Saudis ‘consider’ severing man’s spine 19, August 2010
Posted by thegulfblog.com in Saudi Arabia.Tags: Saudi judicial system, Saudi punishment, Saudi sever spine
trackback
Determined as ever not to enter the modern moral age, Saudi Arabian courts are “considering” whether to sever a defendant’s spinal cord. In the eye for an eye tradition (that ought to have ended an epoch ago) the prisoner in question would suffer this barbaric punishment after he attacked a man two years ago with a cleaver resulting in the severing of his spine. The victim, Abdul Aziz Al Mutairi has apparently requested that the attacker suffer the same fate.

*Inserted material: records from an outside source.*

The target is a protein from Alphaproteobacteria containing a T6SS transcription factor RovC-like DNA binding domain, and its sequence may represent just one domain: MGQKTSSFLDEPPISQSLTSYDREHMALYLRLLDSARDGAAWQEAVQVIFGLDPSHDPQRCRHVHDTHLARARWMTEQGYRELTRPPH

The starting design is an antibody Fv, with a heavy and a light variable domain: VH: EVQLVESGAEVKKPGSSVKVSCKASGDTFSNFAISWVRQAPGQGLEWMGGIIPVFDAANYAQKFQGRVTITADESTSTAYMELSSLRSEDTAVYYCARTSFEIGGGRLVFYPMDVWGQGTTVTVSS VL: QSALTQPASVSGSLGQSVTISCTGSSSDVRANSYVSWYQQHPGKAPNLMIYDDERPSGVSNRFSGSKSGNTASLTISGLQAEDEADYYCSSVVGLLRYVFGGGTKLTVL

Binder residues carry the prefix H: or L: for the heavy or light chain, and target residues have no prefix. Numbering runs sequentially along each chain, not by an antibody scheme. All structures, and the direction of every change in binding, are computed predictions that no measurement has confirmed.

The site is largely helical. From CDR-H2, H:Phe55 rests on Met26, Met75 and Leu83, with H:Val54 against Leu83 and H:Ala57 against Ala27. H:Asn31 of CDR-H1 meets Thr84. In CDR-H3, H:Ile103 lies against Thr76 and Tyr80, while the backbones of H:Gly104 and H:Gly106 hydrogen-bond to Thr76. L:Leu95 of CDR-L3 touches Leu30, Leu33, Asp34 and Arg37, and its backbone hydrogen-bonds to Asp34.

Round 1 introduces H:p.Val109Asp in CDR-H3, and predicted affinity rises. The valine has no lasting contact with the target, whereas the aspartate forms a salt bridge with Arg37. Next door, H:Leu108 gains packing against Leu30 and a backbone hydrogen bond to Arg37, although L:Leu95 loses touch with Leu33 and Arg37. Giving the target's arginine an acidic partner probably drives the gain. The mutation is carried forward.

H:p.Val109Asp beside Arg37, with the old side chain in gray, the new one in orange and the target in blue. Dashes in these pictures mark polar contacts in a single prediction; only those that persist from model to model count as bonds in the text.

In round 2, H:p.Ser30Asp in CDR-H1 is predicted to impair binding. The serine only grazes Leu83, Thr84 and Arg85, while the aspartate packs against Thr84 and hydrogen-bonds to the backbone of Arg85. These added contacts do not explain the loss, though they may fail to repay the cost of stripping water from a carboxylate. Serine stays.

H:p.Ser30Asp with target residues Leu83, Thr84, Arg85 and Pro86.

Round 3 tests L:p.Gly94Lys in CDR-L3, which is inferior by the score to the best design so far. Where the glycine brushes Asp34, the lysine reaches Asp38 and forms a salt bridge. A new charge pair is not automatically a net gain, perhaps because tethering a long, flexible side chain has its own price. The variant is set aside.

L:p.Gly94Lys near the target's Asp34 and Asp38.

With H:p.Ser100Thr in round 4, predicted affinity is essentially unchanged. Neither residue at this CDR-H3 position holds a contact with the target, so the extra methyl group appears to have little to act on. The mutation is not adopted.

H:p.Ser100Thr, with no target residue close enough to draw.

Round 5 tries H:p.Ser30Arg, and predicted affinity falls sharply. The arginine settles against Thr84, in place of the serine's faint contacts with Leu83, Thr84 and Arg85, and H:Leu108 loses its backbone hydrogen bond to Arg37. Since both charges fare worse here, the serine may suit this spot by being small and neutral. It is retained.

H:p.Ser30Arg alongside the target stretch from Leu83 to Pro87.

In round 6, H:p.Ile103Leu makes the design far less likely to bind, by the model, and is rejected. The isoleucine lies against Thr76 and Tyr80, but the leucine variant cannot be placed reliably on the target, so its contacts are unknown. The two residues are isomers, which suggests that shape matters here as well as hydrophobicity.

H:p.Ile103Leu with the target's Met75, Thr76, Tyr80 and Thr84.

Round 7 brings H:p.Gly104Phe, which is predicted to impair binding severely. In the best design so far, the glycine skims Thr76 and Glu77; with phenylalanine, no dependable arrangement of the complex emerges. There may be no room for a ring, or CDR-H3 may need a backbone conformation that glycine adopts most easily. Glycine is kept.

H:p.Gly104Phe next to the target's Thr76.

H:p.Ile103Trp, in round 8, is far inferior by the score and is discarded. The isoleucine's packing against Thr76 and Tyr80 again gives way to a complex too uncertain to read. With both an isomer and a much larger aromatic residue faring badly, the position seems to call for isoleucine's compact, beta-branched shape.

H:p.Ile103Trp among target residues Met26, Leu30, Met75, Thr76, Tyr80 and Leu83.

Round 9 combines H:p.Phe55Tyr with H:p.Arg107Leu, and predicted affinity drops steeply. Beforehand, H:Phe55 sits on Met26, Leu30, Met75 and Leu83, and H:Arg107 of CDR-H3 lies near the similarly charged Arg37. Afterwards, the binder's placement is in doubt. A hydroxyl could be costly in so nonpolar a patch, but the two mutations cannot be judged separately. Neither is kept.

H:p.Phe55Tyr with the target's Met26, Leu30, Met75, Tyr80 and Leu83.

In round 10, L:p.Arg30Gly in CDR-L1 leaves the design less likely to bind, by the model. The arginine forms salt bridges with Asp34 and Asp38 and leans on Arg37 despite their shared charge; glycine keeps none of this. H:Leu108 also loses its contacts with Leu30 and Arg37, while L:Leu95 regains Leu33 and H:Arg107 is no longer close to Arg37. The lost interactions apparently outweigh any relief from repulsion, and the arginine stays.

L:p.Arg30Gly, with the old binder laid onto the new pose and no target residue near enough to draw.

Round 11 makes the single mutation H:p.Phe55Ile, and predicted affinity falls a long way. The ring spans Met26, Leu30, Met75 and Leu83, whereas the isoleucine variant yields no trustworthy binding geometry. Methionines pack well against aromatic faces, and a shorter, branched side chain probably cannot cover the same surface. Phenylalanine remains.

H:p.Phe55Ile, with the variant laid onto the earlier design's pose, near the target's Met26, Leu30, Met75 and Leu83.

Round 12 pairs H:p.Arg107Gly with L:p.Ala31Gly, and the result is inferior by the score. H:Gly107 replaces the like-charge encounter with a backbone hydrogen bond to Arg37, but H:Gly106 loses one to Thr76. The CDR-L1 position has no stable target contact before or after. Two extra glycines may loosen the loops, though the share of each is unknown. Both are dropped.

I love the use of the verb ‘to consider’. Consideration, to me, implies logic and a cool, ‘modern’ rationalism. Should we be glad that Saudi are ‘considering’ medical opinion as to how to do this action rather than just butchering him with a cleaver which would be, if we’re honest, the truest eye for an eye punishment? Perhaps, but this hardly detracts from the vile, inhumane nature of the punishment or pre-medieval logic.
I remember some years ago when they removed the eye of an Egyptian who throw acid to his Saudi sponsor making him lose his eye. The sentence was executed by a doctor in a hospital. You know: “An eye for an eye…” Literary.